Sie sahen sich im Spiegel an: An Erichs Kopf waren langen Pferdeohren, ganz in schwarz, satt seiner alten. Sie drehten sich in Richtung jedes Geräusches. Und Helga hatte Schnurrhaare, lange schwarze; und zwei Busen schwollen oberhalb und vier unterhalb ihre zwei Busen, die sie schon immer besaß.

«Scheinbar hat der Computer noch ein paar Fehler. Ich hatte mir damals auch kein zusätzliches Paar Busen gewünscht. Aber ich bin so ganz zufrieden.»

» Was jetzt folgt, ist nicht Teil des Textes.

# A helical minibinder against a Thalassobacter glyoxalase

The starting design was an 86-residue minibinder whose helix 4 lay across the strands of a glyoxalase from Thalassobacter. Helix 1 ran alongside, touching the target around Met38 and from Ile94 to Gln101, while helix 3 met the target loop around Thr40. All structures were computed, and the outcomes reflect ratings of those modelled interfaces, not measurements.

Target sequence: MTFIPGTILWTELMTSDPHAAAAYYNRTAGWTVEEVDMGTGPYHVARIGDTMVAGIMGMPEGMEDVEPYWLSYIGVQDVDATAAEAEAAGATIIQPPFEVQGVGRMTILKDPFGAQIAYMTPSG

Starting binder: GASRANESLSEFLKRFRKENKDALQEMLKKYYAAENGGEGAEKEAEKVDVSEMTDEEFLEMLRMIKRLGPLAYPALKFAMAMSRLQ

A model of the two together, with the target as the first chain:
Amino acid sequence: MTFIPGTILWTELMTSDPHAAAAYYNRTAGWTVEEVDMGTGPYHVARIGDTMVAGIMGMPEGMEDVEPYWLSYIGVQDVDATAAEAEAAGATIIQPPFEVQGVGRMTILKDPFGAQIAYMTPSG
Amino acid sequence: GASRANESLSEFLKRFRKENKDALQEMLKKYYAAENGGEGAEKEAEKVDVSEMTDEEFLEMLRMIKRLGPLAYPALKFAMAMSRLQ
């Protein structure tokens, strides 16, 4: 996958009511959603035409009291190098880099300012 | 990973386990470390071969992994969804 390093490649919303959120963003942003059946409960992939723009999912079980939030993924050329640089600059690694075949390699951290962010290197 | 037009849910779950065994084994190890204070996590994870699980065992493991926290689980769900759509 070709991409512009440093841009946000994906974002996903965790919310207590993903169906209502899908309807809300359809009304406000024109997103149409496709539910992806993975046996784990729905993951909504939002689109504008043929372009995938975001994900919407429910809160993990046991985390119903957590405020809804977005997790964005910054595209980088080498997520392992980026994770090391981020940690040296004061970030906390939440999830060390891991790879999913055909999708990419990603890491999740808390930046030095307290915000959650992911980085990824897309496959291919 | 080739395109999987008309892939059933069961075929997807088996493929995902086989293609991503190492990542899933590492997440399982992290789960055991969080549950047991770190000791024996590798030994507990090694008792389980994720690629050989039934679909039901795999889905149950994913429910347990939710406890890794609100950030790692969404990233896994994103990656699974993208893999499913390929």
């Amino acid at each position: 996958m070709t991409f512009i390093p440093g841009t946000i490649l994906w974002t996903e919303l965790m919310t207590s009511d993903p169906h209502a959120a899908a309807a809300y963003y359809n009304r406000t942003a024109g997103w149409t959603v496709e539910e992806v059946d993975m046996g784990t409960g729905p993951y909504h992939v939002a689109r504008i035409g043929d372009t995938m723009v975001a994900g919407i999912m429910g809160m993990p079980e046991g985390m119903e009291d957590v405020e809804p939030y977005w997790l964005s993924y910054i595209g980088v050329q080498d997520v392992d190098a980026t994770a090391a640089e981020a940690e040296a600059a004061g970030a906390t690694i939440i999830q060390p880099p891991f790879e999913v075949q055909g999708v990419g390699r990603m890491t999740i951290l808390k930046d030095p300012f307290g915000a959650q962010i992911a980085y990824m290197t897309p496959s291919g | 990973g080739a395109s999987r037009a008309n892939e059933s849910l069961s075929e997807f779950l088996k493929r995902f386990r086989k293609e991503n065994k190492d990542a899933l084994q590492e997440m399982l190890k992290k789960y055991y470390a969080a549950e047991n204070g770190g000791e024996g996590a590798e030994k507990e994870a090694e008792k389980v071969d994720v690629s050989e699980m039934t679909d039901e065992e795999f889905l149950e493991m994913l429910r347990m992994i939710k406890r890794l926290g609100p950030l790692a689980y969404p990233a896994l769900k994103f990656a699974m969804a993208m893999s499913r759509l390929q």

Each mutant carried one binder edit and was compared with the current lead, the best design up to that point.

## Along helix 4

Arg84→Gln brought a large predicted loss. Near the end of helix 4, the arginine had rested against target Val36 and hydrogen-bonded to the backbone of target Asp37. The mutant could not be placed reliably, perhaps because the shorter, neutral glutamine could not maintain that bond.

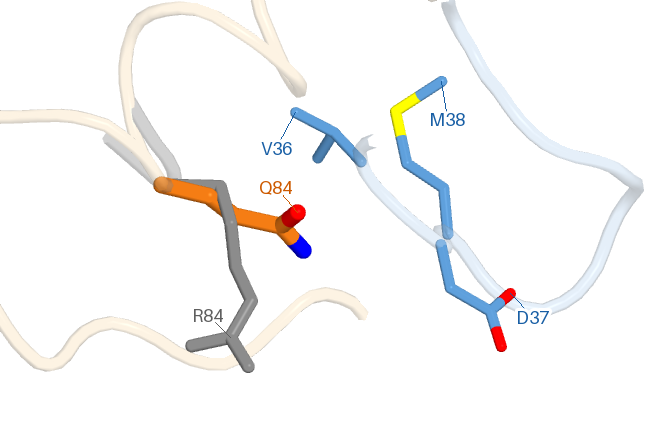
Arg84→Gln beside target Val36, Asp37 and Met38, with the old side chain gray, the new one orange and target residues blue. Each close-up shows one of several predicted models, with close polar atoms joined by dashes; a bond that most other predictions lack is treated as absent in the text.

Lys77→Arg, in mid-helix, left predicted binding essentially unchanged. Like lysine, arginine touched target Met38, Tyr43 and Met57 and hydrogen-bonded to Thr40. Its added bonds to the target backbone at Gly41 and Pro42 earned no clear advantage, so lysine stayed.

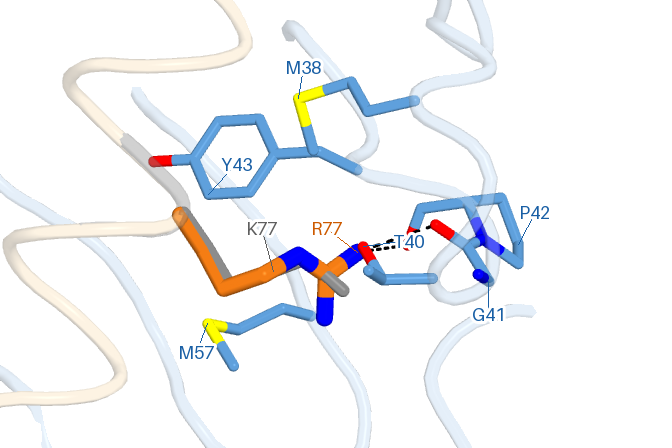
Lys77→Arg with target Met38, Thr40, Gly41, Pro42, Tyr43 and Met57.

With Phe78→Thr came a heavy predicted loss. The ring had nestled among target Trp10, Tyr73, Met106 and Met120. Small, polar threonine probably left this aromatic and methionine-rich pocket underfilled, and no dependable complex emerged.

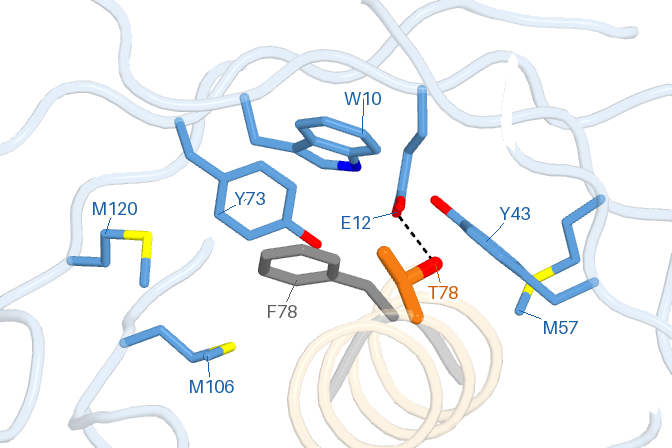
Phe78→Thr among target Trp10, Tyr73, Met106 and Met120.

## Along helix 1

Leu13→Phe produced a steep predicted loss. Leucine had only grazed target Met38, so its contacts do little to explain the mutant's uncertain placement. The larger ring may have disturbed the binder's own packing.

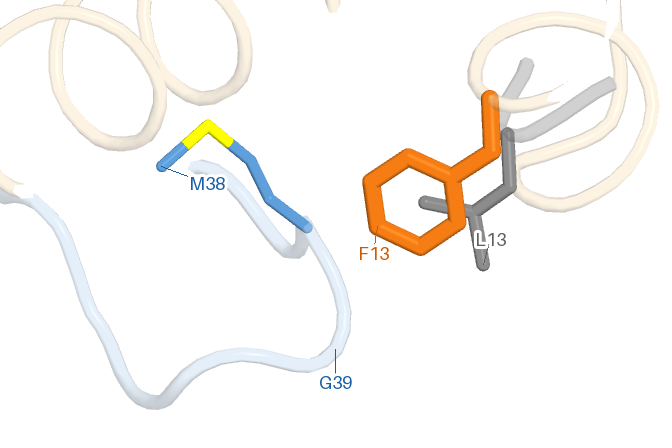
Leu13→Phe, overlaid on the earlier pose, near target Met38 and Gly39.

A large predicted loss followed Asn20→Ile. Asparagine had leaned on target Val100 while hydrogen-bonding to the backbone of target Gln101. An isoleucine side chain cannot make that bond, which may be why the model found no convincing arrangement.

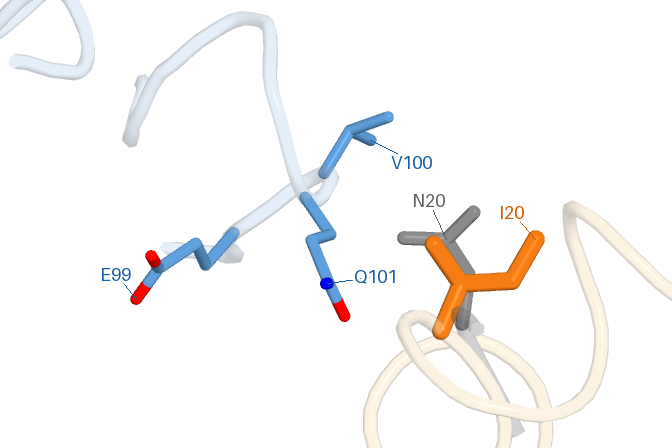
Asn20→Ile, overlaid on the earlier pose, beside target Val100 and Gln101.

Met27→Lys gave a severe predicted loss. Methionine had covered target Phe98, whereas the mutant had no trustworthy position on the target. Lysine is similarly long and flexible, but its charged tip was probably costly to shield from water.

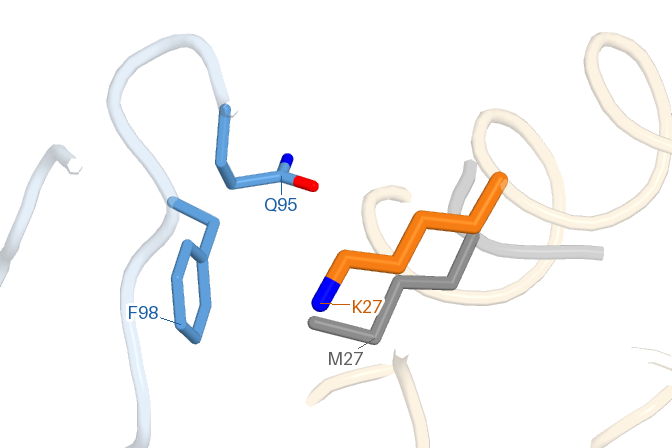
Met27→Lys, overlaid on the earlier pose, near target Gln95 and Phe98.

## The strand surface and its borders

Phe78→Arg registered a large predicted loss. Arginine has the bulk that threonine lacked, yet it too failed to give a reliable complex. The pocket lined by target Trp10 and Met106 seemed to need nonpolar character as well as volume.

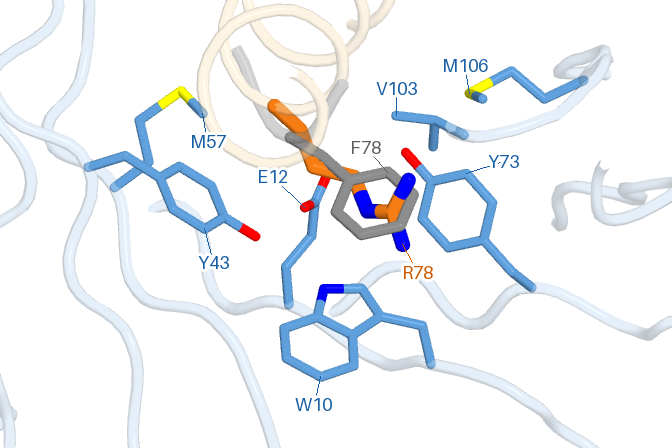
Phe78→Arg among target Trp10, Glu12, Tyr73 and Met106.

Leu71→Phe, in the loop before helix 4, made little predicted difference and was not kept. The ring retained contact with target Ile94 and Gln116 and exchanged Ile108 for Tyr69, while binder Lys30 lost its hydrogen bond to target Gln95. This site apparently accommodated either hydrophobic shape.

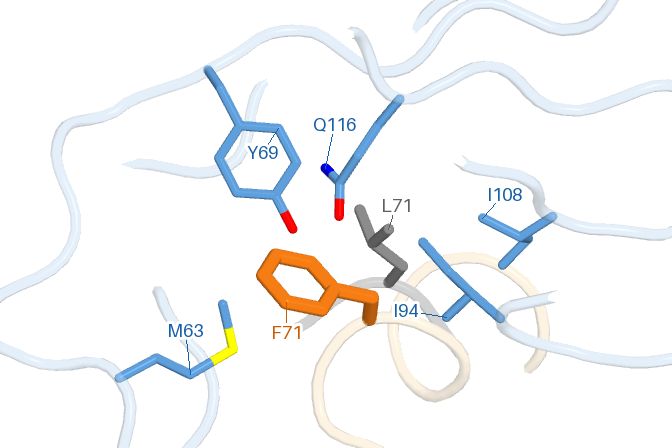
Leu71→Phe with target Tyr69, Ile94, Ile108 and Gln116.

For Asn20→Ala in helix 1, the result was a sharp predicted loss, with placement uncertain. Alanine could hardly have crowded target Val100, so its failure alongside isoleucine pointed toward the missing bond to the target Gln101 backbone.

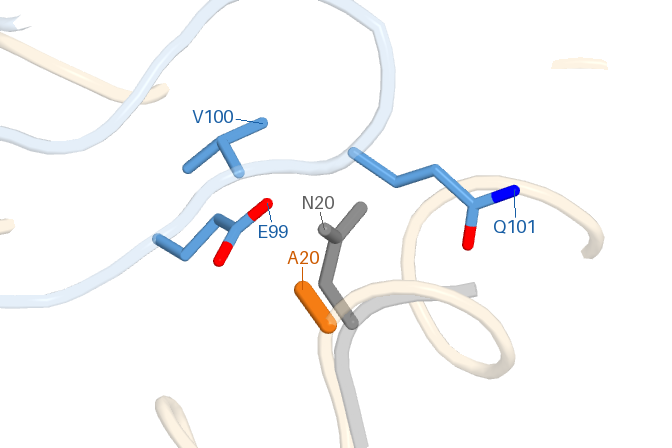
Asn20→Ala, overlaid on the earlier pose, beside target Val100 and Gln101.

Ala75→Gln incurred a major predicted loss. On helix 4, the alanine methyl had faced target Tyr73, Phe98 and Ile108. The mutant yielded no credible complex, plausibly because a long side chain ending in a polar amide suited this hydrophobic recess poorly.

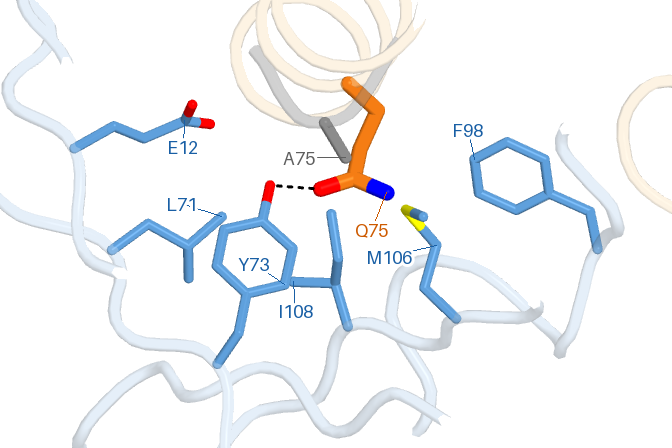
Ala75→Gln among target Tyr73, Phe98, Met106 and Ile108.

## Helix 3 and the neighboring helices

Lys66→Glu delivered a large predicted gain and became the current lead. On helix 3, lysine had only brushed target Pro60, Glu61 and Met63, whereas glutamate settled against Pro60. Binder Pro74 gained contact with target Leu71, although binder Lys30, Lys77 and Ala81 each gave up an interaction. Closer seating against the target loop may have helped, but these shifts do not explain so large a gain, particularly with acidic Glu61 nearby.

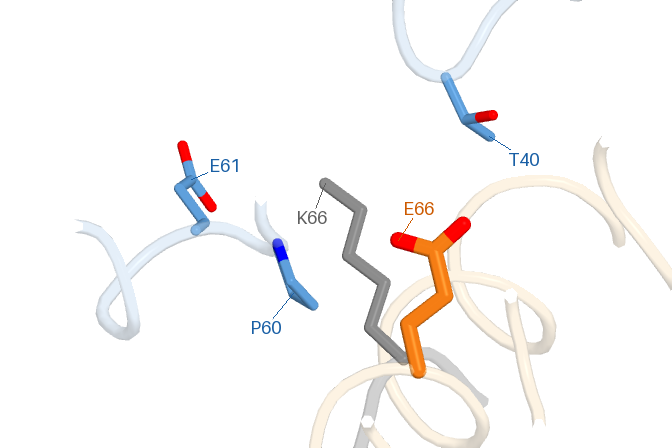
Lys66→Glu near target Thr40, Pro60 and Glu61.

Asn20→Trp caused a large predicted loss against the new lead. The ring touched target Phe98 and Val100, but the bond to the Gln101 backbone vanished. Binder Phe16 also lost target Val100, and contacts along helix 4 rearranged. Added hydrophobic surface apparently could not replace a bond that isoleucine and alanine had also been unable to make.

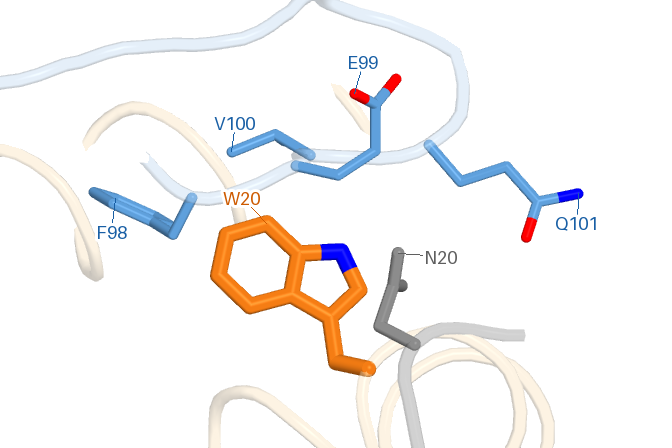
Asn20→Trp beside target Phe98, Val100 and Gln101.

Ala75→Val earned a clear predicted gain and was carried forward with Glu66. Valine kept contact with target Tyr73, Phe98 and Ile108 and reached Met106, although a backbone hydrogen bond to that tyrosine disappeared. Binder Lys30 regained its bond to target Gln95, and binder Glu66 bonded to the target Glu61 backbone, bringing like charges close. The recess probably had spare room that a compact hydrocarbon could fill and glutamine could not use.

«Ich nicht. Wir haben gut Dreißigtausend dort gelassen, dann soll man das auch richten. Wir fahren sofort hin!»

«Heute ich Neujahr.»

«Richtig, dann fahren wir morgen dahin.»

«Sag mal, wächst bei mir im Gesicht etwas?»

«Höchstens ein leichter Flaum, wieso?»

«Es fängt immer stärker an zu jucken.»

«Kratz bloß nicht mit deinen Krallen herum.»

«Ich würde gerne ein bißchen an die frische Luft.»

Erich zog sich eine alte Unterhose zum Schnüren an, ansonsten paßte ihm nichts mehr. So fuhren sie in den Forst und rannten dort. Doch Erich konnte rennen, soviel er wollte, er kam zwar Helga kaum hinterher, aber selbst wenn er so schnell rannte, wie er konnte, war er auch nach einer Stunde noch frisch. Helga war inzwischen völlig fertig und saß auf der Heimfahrt keuchend auf dem Beifahreresitz.

Als sie zu Hause waren, da wurde als erstes die Heizung ausgedreht und alle Fenster aufgerissen. Es war ihnen einfach zu warm geworden, besonders Helga. Vor dem Spiegel kontrollierte Helga ihr Gesicht. Es war schon mit dünnem schwarz-weiß-getigerten Fell überzogen. Erich war dagegen unverändert, ihn störte nur das leichte Ziehen in den Muskeln.

Doch dann erledigte Erich die letzten Akten, denn morgen würden die Kunden wieder kommen und Helga bereitete eines ihrer besten Abendessen vor. Allerdings hätte sie die Steaks am liebsten roh verschlungen, so wie sie dort blutig auf der Anrichte lagen.

Nach dem Abendessen standen sie wieder vorm Spiegel. Erich hatte vielleicht noch mehr an Muskelmasse zugesetzt, die Haut darüber war straff gespannt. Und Helga hatte jetzt am ganzen Körper das gleiche Fell, wie eine Luchsin in Menschengestalt. Acht Hügel wölbten sich auf ihrem Oberkörper. Irgendwie schien sie auch etwas kleiner geworden sein. Morgen würden sie der Verkäuferin die Leviten lesen.

Dann fielen sie wieder übereinander her, vorm Spiegel. Als Helga mit ihren Krallen einen Muskel berührte, riß dieser gleich auf. Doch Erich bemerkte es nicht einmal.


(eig) Mi, 2.1.

Steuerberater von Bestie zerissen

Gestern Morgen hat Polizei im Hause des Steuerberaters F. eine völlig verstümmelte Leiche entdeckt, die als der Besitzer Erich F. identifiziert wurde. Seine Ehefrau, Helga F., wird vermißt.

Dem Leichnam waren die Arme und Beine aufgerissenen, abgerissenen und teilweise angefressen. Ein Luchs stand über dem Leichnam, leckte diesen ab und winselte. Als der offensichtlich tollwütige Luchs auf die Polizisten zukam, zog einer die Dienstwaffe und erschoß ihn. Alarmiert worden war die Polizei durch eine umgestürzte Büste, die mit der Alarmanlage verbunden war. Diese war vermutlich vom Luchs umgerissen worden, als dieser durch das offene Fenster hereinkam.